Но и цельные упоения действительно живой молодости скоротечны, и после них настанет «смутное похмелье»: поэтому «блажен, кто праздник жизни рано оставил, не допив до дна бокала полного вина». Из трех ключей, пробившихся «в степи мирской, печальной и безбрежной», ключ юности скоро иссякает, и «слаще всех», конечно, утолит сердечную жажду «холодный ключ забвенья», но есть еще и кастальский ключ вдохновения, и самыми счастливыми днями своей жизни поэт считает дни, посвященные вдохновенному труду. В этом труде он единственно и всецело находил себя самого, и не только все важное и торжественное, что открывалось ему в жизни, но и всю ее причудливую игру. Беспечность, которая посещала его на дружеских пирушках, вбегала смеясь и в его рабочую келью: в нем жила Ариостова веселость.

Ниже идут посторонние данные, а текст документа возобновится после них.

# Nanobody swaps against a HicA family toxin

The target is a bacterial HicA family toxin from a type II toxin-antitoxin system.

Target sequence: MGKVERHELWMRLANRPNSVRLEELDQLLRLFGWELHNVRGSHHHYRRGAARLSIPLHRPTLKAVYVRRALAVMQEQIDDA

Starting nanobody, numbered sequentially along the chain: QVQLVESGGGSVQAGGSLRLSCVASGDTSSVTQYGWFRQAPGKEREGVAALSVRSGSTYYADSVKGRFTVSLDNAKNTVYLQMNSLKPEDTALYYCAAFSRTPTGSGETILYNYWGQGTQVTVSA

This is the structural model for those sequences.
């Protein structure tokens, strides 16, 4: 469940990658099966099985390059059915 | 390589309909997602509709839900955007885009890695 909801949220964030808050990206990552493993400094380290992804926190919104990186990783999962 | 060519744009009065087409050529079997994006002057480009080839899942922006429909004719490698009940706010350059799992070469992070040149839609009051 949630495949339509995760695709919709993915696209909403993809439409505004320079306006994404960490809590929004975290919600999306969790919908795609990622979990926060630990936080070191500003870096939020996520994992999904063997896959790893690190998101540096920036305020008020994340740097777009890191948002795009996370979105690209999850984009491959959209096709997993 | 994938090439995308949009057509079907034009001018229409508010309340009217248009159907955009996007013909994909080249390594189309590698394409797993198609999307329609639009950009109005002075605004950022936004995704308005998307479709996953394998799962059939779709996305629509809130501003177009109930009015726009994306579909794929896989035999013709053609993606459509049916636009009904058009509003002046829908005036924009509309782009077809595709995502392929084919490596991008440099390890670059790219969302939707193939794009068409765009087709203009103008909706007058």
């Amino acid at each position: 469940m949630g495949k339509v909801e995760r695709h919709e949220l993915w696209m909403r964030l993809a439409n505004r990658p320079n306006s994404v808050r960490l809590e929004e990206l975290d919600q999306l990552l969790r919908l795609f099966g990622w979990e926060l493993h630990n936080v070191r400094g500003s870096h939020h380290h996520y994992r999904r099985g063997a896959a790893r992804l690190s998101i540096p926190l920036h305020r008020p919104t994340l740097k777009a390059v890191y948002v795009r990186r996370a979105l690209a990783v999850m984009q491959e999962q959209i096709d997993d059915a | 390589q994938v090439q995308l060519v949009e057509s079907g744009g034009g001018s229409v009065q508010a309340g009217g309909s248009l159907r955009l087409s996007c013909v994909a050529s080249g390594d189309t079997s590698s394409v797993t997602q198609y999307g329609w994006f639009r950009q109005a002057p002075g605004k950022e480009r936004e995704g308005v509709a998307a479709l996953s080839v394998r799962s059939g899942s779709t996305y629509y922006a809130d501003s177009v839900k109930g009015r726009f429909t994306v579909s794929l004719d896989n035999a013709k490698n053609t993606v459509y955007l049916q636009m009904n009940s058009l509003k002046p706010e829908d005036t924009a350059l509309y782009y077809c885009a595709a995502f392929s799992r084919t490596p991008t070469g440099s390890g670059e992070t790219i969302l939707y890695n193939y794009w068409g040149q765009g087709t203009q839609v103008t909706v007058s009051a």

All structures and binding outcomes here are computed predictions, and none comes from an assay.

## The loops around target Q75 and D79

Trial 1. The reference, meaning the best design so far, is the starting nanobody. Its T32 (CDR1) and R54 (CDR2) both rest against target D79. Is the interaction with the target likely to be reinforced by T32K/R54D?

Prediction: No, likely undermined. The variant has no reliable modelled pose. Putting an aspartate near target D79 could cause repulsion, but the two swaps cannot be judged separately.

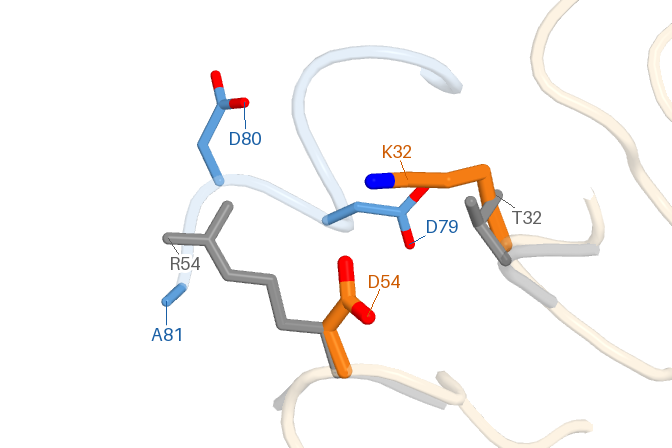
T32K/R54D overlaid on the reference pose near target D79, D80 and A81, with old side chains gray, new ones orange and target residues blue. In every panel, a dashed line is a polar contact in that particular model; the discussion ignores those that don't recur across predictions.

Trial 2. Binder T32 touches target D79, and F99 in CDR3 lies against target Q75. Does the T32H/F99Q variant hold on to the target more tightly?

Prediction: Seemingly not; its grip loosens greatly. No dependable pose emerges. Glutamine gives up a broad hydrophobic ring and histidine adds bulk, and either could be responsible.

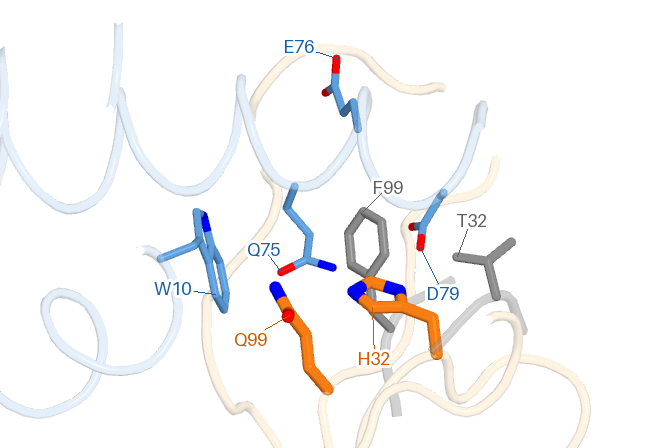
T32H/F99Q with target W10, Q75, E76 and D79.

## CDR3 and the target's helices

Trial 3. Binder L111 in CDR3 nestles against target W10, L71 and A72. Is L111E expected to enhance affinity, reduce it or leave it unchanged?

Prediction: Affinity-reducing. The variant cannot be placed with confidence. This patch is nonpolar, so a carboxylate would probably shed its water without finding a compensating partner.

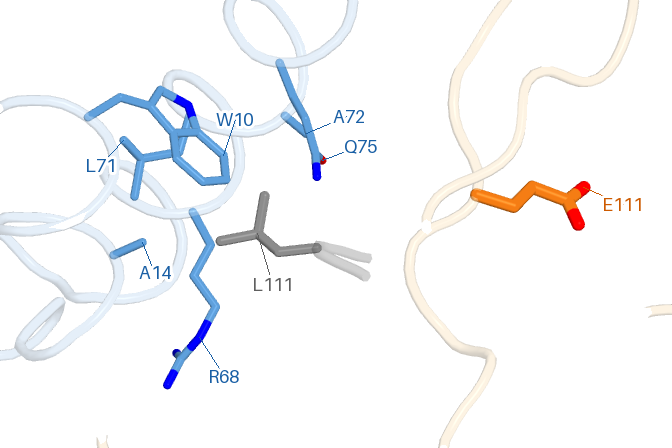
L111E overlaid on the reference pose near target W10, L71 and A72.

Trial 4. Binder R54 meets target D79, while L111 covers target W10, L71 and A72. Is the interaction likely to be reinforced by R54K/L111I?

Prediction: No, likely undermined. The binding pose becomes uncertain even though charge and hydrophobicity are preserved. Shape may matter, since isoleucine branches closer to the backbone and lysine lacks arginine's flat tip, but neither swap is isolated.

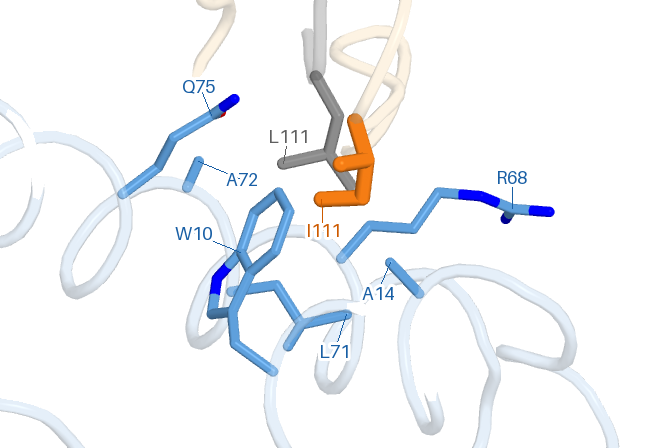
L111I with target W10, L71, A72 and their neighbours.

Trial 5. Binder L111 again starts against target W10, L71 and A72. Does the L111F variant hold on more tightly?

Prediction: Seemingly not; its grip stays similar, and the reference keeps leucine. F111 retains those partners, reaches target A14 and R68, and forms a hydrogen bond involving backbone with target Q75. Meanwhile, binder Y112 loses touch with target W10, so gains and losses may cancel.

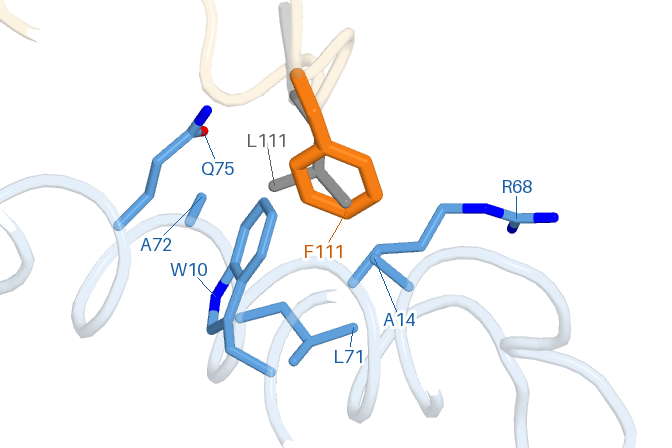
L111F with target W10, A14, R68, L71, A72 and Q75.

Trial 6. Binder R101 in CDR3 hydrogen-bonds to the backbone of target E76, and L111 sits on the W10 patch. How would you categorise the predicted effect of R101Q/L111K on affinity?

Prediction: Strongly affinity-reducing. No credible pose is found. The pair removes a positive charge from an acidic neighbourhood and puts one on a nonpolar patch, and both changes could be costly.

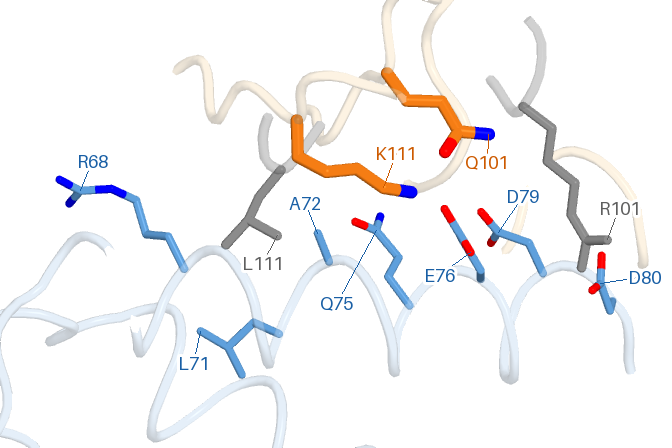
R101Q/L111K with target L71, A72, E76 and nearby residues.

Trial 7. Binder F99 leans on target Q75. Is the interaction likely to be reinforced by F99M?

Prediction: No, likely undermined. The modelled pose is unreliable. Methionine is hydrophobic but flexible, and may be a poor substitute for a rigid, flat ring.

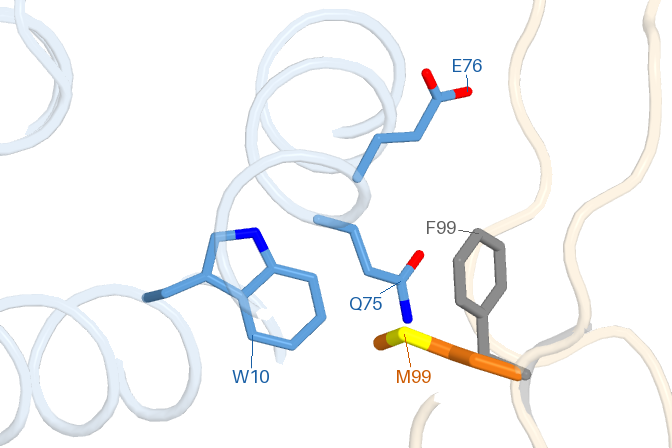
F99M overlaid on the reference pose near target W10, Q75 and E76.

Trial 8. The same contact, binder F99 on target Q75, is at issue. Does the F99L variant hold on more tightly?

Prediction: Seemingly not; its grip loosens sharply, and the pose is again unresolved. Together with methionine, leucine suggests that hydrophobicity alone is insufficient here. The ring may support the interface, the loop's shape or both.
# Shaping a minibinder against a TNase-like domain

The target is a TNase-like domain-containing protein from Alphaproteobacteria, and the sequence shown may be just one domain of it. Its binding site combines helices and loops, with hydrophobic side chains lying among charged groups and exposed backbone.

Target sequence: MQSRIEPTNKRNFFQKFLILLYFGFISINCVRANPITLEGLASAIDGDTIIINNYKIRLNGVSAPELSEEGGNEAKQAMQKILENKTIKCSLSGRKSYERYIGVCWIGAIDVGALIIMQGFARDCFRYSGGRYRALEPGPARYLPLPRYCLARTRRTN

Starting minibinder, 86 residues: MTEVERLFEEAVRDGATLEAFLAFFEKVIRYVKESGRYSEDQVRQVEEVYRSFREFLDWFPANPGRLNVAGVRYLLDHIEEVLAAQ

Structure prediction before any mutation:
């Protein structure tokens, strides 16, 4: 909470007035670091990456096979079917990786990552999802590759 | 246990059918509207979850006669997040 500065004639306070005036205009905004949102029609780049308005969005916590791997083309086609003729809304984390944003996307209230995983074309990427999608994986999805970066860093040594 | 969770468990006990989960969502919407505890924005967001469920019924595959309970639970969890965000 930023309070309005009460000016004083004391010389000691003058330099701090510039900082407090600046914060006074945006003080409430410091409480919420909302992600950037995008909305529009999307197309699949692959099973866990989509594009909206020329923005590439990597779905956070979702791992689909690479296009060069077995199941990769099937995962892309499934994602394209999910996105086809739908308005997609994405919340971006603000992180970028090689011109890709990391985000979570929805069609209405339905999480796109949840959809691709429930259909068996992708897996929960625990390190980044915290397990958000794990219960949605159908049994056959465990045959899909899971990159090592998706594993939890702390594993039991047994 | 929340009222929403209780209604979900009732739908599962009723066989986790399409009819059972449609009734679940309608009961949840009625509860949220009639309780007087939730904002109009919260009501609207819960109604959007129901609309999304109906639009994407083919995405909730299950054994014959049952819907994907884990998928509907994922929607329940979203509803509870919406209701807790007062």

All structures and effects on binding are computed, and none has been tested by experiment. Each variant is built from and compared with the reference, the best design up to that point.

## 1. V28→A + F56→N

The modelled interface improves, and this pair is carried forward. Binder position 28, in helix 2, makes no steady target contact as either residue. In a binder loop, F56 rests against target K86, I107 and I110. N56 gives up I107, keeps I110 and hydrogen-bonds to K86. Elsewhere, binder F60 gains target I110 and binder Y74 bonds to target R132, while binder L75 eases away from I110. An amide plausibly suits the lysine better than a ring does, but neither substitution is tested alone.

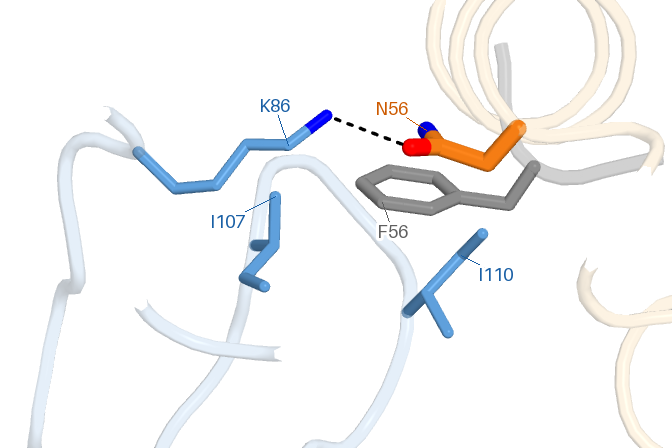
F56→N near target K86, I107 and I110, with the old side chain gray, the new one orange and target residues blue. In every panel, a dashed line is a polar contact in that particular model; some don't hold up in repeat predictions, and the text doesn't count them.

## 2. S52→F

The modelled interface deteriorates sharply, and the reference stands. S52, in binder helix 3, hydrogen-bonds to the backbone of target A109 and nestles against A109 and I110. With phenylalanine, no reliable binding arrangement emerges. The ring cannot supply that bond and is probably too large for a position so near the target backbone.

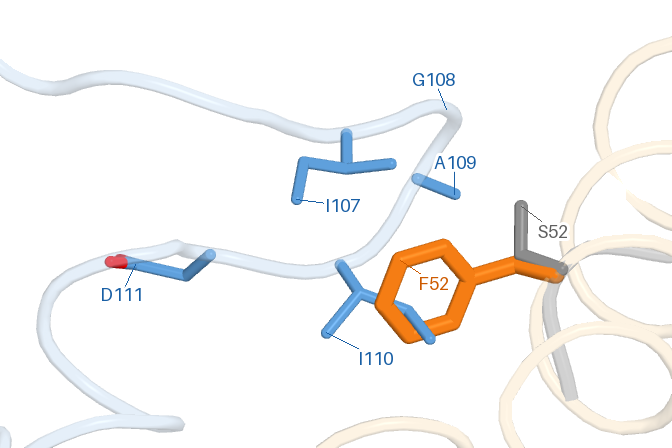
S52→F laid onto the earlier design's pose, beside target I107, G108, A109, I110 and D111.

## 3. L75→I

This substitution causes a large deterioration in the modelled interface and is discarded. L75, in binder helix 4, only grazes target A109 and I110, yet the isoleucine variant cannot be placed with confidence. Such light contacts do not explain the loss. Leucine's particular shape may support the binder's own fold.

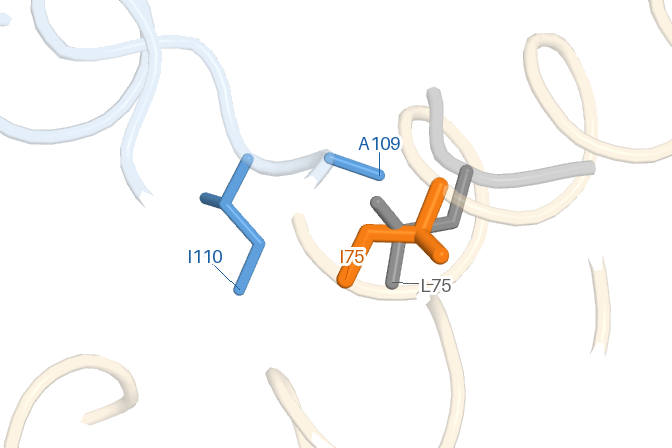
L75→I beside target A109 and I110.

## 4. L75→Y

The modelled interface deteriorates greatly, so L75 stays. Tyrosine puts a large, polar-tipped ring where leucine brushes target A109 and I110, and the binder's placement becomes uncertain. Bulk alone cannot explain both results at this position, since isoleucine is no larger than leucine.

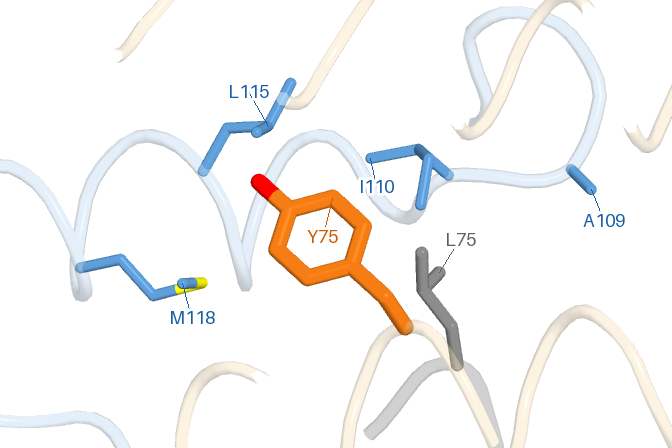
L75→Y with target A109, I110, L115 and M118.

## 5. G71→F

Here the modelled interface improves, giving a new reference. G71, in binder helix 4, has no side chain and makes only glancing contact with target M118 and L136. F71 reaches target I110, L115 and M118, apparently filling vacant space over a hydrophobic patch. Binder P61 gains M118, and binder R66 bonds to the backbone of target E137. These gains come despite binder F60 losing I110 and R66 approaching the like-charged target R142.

Как всякое истинное дарование, всеотзывчивость была его внутреннею потребностью: «Таков прямой поэт; он сетует душой на пышных играх Мельпомены и улыбается забаве площадной и вольности лубочной сцены». И хотя «прекрасное должно быть величаво», не поэт тот, кто не слышал, как смеются олимпийские боги.
Отсюда меланхолически-благодушная улыбка, с какою поэт советует друзьям: «Покамест упивайтесь ею, сей легкой жизнию, друзья; ее ничтожность разумею и мало к ней привязан я». Так мало, что хотел бы вовсе от нее уйти. Ведь каждый новый допрос совести предлагает ему неоплатный счет. Он видит свои лучшие годы растраченными «в праздности, в неистовых пирах, в безумстве гибельной свободы». «Безумных лет угасшее веселье мне тяжело, как смутное похмелье; но, как вино, печаль минувших дней в моей душе чем старе, тем сильней».
Пушкин, столько раз и так страстно влюбленный, не имел в жизни опыта истинной большой любви. Постоянное разочарование обостряло в нем чувствование зла. Разумение «ничтожности» жизни, от которой отрада убегать в приюты вдохновения, доказывало существенность иной, спасенной жизни.